◆ DATA IN THIS EXERCISE:
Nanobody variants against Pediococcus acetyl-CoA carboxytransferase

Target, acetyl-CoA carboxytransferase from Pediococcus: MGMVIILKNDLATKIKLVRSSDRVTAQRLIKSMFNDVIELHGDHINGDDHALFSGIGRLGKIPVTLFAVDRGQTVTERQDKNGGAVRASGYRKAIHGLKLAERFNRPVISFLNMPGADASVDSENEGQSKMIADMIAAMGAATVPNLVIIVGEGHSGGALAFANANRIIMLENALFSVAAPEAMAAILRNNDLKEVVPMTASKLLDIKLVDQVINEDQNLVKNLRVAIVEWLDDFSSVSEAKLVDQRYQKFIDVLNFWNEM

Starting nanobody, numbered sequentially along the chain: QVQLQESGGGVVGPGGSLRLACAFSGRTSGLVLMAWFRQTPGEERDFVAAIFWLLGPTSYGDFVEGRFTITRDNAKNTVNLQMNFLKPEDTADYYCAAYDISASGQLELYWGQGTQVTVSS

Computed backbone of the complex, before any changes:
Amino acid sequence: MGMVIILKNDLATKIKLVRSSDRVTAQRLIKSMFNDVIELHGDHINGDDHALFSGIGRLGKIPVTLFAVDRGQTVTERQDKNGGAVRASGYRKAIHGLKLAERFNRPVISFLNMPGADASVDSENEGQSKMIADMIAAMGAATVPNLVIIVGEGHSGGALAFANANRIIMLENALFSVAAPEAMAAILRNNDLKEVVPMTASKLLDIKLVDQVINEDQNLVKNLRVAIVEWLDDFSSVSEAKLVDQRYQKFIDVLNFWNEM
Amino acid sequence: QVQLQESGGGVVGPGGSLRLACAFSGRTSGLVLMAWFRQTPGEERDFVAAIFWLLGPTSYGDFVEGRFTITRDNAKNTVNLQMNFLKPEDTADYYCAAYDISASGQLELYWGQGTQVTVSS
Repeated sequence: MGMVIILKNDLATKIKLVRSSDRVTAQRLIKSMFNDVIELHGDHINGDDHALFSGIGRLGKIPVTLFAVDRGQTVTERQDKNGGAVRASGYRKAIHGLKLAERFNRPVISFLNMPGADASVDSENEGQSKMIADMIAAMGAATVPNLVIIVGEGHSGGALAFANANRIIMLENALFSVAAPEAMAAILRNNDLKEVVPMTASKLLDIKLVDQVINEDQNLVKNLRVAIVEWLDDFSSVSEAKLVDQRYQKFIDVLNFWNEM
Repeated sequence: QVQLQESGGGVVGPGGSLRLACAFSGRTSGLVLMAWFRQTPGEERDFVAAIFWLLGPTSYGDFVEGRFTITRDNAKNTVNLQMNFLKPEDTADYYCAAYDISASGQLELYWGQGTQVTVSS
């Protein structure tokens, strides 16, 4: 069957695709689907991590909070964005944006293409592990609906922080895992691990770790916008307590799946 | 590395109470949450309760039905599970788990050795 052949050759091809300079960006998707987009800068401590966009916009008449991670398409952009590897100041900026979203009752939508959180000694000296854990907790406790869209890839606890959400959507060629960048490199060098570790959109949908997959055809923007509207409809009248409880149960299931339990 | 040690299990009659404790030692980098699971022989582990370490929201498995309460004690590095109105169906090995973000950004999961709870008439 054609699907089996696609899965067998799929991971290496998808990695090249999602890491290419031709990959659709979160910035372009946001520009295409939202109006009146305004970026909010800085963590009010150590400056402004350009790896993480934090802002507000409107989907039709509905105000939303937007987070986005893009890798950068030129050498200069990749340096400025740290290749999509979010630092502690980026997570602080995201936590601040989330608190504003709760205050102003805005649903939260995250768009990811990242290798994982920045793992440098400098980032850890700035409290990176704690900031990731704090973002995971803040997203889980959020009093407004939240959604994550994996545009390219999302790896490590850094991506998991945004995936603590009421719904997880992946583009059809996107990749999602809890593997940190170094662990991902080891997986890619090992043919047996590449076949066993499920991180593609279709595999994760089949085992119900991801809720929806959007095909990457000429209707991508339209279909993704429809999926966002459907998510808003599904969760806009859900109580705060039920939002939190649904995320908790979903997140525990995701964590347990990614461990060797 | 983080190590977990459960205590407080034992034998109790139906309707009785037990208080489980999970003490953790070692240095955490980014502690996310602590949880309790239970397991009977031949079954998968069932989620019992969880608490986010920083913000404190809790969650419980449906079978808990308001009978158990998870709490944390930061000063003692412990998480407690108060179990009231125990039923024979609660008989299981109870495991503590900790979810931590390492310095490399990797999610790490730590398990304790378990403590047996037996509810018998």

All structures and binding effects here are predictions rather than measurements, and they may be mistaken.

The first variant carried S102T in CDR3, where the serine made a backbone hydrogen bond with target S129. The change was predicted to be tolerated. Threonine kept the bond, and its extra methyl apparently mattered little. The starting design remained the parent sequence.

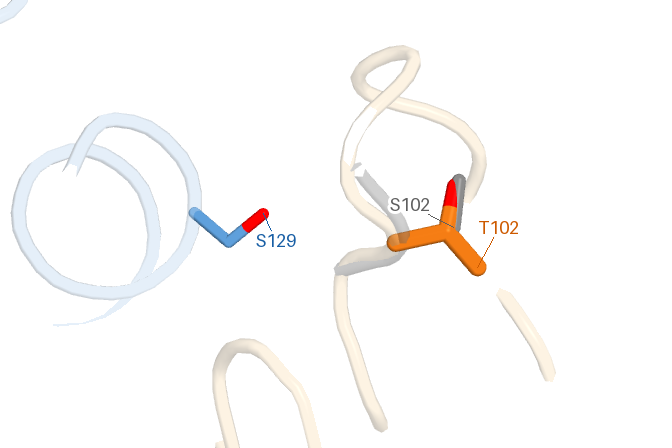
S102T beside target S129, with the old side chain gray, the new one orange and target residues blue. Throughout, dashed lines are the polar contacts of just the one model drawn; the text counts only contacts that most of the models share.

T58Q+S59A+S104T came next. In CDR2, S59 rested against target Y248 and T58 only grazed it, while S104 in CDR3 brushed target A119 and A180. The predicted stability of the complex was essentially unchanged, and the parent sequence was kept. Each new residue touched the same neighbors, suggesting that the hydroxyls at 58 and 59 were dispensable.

◆ WHAT THE TASK ASKS:
Throughout the material above, find each line with "acetyl" and return it.

◆ WRITTEN ANSWER:
Nanobody variants against Pediococcus acetyl-CoA carboxytransferase
Target, acetyl-CoA carboxytransferase from Pediococcus: MGMVIILKNDLATKIKLVRSSDRVTAQRLIKSMFNDVIELHGDHINGDDHALFSGIGRLGKIPVTLFAVDRGQTVTERQDKNGGAVRASGYRKAIHGLKLAERFNRPVISFLNMPGADASVDSENEGQSKMIADMIAAMGAATVPNLVIIVGEGHSGGALAFANANRIIMLENALFSVAAPEAMAAILRNNDLKEVVPMTASKLLDIKLVDQVINEDQNLVKNLRVAIVEWLDDFSSVSEAKLVDQRYQKFIDVLNFWNEM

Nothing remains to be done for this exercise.